Some of these useful helpers settle well in the garden. This is how the scent of catnip seduces the lacewing. The aphid also exudes the same attractant as this plant and attracts the fly.

Ladybugs keep it in the garden if they find enough food. A small wildflower meadow with dill, yarrow, corn poppy and buckwheat can be an additional source of aphids for ladybugs.

It is also advisable to set up enough nesting facilities in the garden, such as a small dead wood hedge, a lacewing box or an insect hotel. If the beneficial organisms feel comfortable in your garden, the aphid infestation will noticeably decrease after the first infestation in late spring or early summer.

At the same time, the aphid hunters multiply enormously due to the good food supply. In the course of the summer, this creates a balance that is easy to live with.

Home remedies can work wonders

Before you use the commercially available plant protection products, tried and tested home remedies are recommended. If the aphid infestation is rather manageable, you can already achieve good results with a core soap solution, nettle or tobacco stock.

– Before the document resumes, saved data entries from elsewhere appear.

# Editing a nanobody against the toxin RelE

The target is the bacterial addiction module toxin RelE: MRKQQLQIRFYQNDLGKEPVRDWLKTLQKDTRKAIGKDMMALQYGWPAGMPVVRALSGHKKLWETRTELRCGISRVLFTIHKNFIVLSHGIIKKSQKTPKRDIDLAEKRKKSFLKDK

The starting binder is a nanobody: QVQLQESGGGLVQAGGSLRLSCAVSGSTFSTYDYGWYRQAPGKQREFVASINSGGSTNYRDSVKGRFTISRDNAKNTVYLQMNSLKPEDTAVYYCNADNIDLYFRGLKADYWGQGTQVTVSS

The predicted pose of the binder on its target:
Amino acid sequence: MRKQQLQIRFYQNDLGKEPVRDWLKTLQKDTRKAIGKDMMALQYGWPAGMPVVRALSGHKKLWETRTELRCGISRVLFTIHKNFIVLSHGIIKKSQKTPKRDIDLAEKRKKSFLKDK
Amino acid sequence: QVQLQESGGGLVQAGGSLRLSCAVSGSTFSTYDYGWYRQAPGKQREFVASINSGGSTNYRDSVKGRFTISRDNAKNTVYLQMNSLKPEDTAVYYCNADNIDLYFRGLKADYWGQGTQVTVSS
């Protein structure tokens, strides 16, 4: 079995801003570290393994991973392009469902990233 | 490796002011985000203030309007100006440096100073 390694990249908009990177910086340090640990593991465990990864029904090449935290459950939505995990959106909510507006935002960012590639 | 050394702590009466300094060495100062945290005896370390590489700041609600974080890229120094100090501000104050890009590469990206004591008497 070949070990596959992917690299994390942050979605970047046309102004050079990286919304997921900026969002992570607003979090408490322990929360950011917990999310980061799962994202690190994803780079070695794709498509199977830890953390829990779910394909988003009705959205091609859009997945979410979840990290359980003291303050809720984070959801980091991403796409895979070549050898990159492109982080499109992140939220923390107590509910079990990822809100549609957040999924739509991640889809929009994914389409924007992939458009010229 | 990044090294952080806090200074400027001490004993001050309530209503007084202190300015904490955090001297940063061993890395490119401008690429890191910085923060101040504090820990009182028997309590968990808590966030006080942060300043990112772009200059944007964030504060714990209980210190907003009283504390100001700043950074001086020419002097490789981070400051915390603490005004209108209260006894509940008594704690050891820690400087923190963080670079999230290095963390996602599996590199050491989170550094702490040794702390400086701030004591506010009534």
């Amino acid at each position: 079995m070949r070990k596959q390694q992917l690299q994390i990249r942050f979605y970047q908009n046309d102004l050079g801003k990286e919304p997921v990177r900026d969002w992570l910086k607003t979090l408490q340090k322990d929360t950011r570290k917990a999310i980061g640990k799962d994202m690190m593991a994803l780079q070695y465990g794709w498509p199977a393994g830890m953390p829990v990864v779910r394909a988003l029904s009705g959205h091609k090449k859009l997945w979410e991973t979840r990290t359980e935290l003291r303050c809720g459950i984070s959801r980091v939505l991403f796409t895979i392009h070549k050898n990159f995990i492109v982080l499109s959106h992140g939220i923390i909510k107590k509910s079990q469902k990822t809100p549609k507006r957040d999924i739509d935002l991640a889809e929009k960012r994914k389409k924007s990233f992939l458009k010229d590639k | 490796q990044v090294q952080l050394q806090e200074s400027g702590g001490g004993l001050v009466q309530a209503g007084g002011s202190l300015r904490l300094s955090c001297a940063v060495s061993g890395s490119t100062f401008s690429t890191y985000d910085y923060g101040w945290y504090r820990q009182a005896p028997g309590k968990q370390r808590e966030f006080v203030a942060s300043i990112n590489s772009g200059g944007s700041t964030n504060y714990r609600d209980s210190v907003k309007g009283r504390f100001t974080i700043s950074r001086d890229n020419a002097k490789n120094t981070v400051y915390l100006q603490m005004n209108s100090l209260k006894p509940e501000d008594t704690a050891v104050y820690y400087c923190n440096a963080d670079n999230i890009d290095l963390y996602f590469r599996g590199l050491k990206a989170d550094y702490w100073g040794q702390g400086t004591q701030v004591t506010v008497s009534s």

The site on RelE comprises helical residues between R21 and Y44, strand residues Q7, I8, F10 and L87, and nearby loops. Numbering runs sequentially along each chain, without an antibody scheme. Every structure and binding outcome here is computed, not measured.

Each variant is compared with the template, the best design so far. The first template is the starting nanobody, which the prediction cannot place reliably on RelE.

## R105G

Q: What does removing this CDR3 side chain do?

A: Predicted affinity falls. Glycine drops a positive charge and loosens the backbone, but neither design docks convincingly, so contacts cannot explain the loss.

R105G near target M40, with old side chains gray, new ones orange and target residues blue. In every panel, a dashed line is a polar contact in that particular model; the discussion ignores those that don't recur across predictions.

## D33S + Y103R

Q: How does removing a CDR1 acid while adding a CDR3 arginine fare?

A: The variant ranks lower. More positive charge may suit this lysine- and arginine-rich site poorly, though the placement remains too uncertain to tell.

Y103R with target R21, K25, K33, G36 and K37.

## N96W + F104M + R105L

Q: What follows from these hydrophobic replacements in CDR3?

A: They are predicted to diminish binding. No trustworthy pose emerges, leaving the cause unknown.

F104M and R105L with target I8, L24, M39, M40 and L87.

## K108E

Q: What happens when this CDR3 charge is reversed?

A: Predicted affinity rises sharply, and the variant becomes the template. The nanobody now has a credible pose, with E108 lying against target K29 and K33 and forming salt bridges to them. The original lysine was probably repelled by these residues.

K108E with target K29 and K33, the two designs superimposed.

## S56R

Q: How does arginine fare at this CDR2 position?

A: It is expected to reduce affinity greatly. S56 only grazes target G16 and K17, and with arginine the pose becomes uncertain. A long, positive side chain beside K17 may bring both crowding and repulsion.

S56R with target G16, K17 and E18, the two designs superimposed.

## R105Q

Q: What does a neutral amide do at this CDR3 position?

Beneficial plant protection

The so-called spurting spray on fruit trees in spring has proven itself to prevent aphid infestation. When the buds become plump and the first tips of the leaves can be seen, the trees and shrubs are treated thoroughly with a beneficial sprinkling spray such as "Promanal". Rapeseed oil, the active ingredient, penetrates the smallest bark crevices and covers aphids and hibernating pests with a fine oil film so that they die.

Plant protection against aphids should in any case be beneficial to the beneficial species. After all, the hobby gardener does not want to disturb the natural balance of beneficial organisms and their food requirements in the garden. And so you can choose from the range of beneficial products in the gardening trade. These preparations work on the basis of rapeseed oil or potash soap. Products such as “Naturen aphid-free” or “Neudosan aphid-free” are examples. These agents clog the aphid respiratory system so that the insects suffocate over time. In order to detect as many pests as possible, it is important that the plants are sprayed thoroughly from all sides.